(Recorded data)
________________

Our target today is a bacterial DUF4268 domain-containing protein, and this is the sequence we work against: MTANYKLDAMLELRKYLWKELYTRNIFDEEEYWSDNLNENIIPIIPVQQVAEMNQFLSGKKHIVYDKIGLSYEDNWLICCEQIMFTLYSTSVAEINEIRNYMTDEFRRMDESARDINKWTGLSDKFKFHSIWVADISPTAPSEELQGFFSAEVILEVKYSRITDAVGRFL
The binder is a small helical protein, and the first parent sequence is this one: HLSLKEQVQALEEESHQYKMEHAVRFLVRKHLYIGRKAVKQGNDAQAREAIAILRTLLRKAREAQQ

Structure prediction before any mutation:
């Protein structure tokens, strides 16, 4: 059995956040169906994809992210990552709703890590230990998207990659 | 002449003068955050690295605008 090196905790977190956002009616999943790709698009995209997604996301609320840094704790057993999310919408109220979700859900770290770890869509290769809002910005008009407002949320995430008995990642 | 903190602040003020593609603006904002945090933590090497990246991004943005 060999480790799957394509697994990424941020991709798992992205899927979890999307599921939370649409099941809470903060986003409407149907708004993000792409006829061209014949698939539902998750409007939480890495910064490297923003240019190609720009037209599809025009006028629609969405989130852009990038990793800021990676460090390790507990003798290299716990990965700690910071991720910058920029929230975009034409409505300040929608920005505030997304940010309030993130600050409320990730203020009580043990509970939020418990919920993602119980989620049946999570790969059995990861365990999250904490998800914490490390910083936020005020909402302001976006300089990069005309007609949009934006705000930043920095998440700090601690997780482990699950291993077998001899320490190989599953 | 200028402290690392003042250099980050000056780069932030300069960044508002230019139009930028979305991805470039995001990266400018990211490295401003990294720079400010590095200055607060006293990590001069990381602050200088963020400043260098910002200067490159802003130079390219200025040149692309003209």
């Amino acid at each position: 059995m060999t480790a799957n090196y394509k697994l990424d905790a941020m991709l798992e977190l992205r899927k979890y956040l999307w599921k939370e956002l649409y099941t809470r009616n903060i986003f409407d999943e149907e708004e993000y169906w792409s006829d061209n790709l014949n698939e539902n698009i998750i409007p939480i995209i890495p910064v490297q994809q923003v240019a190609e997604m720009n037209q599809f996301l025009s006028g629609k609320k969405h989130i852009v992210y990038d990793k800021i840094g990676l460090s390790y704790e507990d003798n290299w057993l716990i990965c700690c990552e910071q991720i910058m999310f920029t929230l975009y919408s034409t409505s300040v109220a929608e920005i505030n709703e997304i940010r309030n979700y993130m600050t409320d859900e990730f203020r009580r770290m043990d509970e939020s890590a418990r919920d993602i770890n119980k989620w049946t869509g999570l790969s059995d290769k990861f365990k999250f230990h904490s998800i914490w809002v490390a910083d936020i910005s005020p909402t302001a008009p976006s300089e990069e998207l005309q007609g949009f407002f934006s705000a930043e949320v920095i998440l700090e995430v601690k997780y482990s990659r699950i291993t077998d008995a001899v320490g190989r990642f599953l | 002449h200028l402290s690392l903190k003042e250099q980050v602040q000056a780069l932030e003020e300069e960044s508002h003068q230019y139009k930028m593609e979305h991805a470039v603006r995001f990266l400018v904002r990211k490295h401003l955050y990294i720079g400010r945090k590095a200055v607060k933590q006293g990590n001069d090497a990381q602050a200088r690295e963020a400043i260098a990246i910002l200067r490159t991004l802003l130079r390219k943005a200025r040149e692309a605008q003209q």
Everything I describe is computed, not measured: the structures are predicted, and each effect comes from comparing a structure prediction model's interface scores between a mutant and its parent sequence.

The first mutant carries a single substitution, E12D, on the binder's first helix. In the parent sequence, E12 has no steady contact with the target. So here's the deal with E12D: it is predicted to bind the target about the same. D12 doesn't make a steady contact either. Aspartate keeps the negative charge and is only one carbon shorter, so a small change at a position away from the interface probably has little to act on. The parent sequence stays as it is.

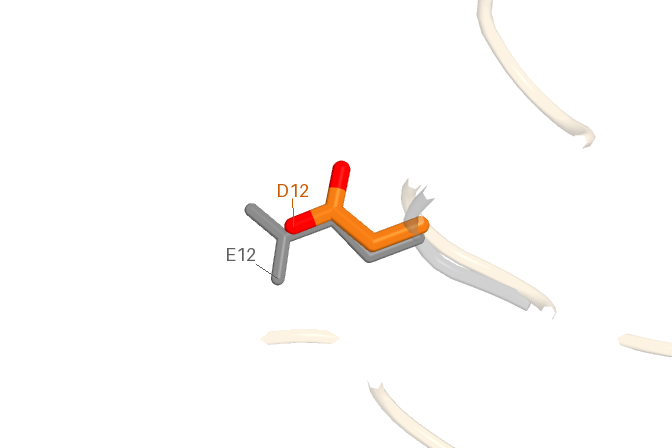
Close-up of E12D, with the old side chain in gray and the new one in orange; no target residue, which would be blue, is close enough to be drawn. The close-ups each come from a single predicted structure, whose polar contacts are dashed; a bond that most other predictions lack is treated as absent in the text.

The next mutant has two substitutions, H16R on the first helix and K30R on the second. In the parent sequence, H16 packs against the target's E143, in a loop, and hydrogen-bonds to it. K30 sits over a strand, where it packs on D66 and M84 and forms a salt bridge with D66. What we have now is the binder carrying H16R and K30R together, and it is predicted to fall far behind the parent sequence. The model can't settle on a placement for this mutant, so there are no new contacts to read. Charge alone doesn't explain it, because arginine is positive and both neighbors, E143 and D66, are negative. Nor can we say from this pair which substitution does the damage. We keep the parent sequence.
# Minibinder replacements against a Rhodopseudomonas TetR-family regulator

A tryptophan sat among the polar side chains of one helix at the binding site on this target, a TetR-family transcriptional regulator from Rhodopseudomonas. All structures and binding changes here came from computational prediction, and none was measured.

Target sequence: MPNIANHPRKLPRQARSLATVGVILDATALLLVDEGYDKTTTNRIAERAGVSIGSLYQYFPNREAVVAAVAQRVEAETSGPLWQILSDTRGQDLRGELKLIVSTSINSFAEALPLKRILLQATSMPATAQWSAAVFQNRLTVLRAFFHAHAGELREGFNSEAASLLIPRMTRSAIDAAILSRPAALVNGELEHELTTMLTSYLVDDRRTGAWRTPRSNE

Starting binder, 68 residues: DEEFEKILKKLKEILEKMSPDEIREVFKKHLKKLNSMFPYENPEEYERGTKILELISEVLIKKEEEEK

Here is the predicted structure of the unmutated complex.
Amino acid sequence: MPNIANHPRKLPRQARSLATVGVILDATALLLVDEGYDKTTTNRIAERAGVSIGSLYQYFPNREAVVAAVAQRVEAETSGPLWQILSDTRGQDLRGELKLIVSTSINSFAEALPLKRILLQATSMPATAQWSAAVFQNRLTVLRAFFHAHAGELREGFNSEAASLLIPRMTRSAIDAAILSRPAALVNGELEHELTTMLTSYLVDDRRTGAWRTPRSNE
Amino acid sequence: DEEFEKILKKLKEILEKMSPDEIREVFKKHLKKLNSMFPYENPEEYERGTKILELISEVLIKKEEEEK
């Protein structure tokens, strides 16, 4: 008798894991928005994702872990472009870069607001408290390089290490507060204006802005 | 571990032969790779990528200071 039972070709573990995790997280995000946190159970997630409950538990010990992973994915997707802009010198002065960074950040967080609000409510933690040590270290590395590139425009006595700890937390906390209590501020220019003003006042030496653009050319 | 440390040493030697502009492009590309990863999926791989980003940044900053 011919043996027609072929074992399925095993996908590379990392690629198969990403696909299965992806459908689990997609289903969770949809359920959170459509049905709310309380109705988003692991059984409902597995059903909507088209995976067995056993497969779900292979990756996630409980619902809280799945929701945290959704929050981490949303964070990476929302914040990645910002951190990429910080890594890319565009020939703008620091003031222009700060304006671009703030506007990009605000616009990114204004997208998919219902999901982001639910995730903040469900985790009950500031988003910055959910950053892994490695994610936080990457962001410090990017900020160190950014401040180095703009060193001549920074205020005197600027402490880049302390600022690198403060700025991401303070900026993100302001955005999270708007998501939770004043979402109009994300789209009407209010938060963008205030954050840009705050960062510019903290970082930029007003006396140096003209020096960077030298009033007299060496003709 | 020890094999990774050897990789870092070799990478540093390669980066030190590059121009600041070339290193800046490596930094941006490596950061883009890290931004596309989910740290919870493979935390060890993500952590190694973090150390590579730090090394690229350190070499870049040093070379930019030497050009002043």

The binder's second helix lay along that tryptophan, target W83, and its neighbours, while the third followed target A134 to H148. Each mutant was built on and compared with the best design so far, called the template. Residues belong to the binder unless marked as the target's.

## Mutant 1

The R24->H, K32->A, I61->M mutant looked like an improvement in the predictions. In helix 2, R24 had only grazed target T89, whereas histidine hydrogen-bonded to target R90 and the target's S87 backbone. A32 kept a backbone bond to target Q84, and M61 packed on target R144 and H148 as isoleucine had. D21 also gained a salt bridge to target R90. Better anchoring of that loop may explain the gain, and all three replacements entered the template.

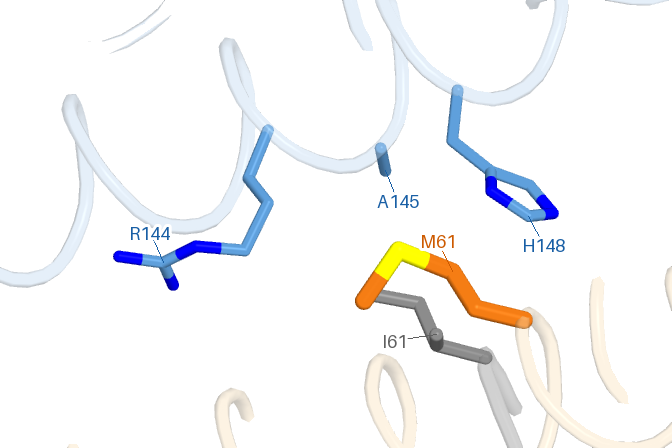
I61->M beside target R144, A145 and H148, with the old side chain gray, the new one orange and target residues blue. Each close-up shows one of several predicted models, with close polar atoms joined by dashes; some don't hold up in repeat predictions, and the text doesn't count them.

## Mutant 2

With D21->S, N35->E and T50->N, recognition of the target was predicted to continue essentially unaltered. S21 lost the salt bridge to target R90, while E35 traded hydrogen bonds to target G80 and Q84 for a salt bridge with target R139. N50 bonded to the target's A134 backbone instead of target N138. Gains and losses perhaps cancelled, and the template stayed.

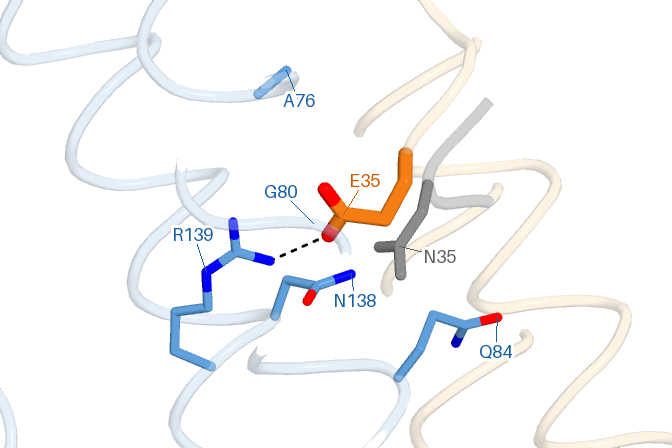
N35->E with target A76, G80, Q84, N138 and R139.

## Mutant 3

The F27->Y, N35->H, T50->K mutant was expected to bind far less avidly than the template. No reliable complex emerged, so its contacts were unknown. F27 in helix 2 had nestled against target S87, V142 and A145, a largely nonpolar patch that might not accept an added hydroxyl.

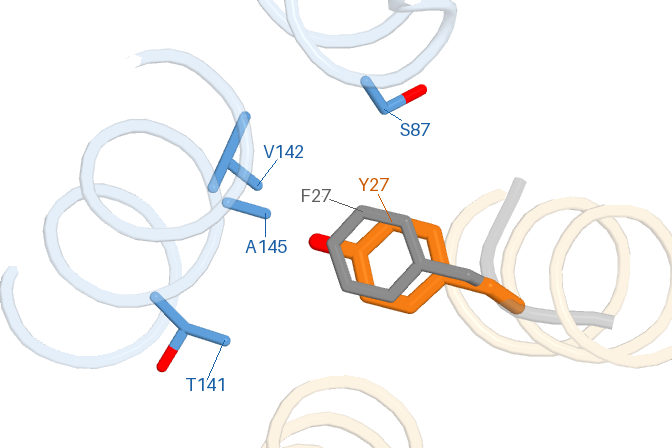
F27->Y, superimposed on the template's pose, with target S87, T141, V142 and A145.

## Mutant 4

________________

■ ASSIGNMENT:
Your output should be exactly the lines of the records above from the one with "The R24->H, K32->A, I61->M" through the last, both ends included, with pictures excluded.

■ RESULT:
The R24->H, K32->A, I61->M mutant looked like an improvement in the predictions. In helix 2, R24 had only grazed target T89, whereas histidine hydrogen-bonded to target R90 and the target's S87 backbone. A32 kept a backbone bond to target Q84, and M61 packed on target R144 and H148 as isoleucine had. D21 also gained a salt bridge to target R90. Better anchoring of that loop may explain the gain, and all three replacements entered the template.

I61->M beside target R144, A145 and H148, with the old side chain gray, the new one orange and target residues blue. Each close-up shows one of several predicted models, with close polar atoms joined by dashes; some don't hold up in repeat predictions, and the text doesn't count them.

## Mutant 2

With D21->S, N35->E and T50->N, recognition of the target was predicted to continue essentially unaltered. S21 lost the salt bridge to target R90, while E35 traded hydrogen bonds to target G80 and Q84 for a salt bridge with target R139. N50 bonded to the target's A134 backbone instead of target N138. Gains and losses perhaps cancelled, and the template stayed.

N35->E with target A76, G80, Q84, N138 and R139.

## Mutant 3

The F27->Y, N35->H, T50->K mutant was expected to bind far less avidly than the template. No reliable complex emerged, so its contacts were unknown. F27 in helix 2 had nestled against target S87, V142 and A145, a largely nonpolar patch that might not accept an added hydroxyl.

F27->Y, superimposed on the template's pose, with target S87, T141, V142 and A145.

## Mutant 4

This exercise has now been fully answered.